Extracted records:
/---
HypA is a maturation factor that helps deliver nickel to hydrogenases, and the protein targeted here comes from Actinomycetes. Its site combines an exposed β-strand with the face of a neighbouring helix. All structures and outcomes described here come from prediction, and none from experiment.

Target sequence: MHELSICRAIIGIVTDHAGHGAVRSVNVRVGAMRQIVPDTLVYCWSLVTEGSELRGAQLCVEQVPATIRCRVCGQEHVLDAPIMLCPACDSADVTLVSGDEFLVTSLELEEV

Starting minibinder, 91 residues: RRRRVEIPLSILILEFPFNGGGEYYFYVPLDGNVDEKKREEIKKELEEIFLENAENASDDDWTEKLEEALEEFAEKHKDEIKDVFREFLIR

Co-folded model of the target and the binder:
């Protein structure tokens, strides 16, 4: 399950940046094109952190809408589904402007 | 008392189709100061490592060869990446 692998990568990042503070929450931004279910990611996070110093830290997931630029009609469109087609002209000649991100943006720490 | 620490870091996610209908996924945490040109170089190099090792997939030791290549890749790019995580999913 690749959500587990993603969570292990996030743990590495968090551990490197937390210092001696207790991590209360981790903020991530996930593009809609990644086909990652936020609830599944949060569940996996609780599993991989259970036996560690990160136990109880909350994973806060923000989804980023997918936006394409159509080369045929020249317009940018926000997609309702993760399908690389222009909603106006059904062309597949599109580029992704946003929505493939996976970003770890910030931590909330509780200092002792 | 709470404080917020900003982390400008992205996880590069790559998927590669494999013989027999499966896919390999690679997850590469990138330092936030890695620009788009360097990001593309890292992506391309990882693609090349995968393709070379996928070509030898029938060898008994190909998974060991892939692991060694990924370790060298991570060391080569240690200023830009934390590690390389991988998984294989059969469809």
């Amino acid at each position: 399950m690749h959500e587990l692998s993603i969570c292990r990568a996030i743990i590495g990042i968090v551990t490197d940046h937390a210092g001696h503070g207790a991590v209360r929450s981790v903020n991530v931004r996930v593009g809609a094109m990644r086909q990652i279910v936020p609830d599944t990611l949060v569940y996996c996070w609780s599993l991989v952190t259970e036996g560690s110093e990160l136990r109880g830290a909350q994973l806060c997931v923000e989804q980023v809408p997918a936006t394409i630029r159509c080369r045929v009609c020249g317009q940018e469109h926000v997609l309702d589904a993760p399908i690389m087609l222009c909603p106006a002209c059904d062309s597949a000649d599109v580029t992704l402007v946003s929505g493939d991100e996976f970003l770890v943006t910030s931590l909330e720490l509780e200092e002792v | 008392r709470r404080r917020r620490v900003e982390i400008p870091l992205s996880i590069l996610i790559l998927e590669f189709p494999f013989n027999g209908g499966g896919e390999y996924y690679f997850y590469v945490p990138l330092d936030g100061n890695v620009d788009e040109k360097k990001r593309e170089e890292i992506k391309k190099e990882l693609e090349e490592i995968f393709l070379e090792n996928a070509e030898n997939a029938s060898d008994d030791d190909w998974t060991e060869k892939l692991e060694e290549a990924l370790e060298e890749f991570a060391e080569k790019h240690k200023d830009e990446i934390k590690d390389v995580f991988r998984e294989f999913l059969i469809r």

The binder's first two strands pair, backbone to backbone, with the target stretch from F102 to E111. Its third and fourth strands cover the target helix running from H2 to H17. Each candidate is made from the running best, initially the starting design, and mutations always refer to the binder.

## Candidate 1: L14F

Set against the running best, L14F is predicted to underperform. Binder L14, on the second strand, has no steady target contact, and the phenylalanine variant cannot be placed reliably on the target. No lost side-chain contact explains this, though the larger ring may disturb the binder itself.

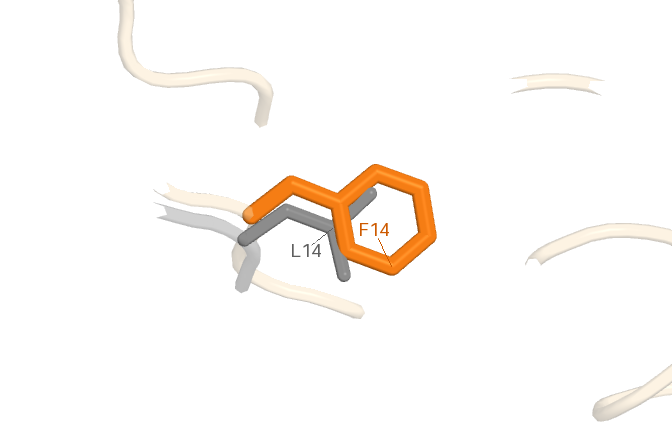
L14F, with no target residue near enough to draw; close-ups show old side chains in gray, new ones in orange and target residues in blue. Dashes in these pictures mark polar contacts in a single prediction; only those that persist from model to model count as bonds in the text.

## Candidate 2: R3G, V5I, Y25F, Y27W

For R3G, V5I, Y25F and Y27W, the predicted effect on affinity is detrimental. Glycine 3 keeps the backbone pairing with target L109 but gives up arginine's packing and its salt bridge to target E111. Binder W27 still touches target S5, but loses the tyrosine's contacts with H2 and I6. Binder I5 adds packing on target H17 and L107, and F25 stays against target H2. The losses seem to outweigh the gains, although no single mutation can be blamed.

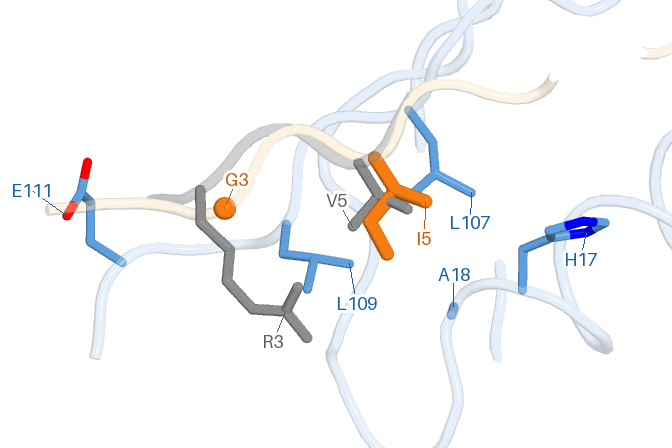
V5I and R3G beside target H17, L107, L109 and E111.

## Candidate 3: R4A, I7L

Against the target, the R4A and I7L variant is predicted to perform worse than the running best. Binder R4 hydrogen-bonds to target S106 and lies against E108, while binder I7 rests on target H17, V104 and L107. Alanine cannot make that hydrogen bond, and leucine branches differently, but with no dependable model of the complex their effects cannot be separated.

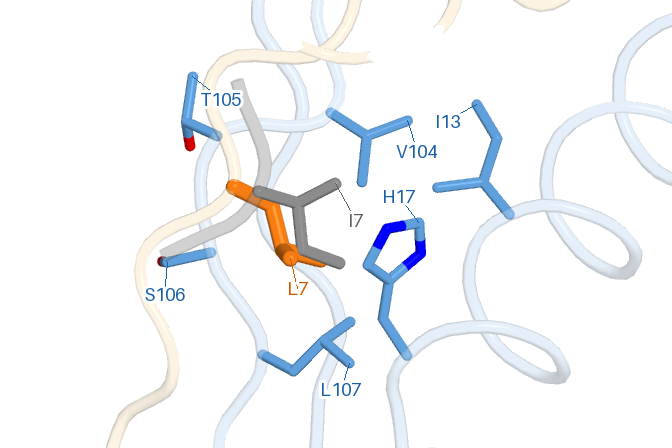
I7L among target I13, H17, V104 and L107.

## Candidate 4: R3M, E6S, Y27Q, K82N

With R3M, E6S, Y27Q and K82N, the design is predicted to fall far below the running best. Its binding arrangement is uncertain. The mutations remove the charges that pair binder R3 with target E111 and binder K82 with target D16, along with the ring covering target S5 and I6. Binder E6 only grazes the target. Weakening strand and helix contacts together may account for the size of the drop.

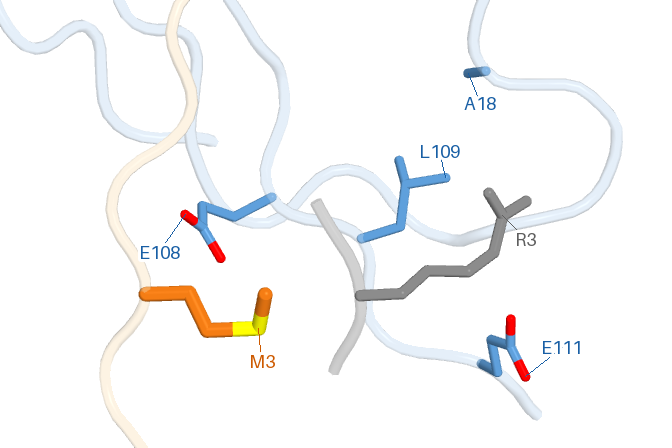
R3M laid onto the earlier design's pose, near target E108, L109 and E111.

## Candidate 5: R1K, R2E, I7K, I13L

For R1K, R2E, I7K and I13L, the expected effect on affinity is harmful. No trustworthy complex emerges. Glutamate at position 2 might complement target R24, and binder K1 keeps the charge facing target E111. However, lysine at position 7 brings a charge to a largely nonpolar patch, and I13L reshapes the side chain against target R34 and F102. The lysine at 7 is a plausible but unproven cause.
\---
=== Assigned task ===
Search the entries above for the string "best". Copy each line in which it appears.

=== Exercise solution ===
The binder's first two strands pair, backbone to backbone, with the target stretch from F102 to E111. Its third and fourth strands cover the target helix running from H2 to H17. Each candidate is made from the running best, initially the starting design, and mutations always refer to the binder.
Set against the running best, L14F is predicted to underperform. Binder L14, on the second strand, has no steady target contact, and the phenylalanine variant cannot be placed reliably on the target. No lost side-chain contact explains this, though the larger ring may disturb the binder itself.
Against the target, the R4A and I7L variant is predicted to perform worse than the running best. Binder R4 hydrogen-bonds to target S106 and lies against E108, while binder I7 rests on target H17, V104 and L107. Alanine cannot make that hydrogen bond, and leucine branches differently, but with no dependable model of the complex their effects cannot be separated.
With R3M, E6S, Y27Q and K82N, the design is predicted to fall far below the running best. Its binding arrangement is uncertain. The mutations remove the charges that pair binder R3 with target E111 and binder K82 with target D16, along with the ring covering target S5 and I6. Binder E6 only grazes the target. Weakening strand and helix contacts together may account for the size of the drop.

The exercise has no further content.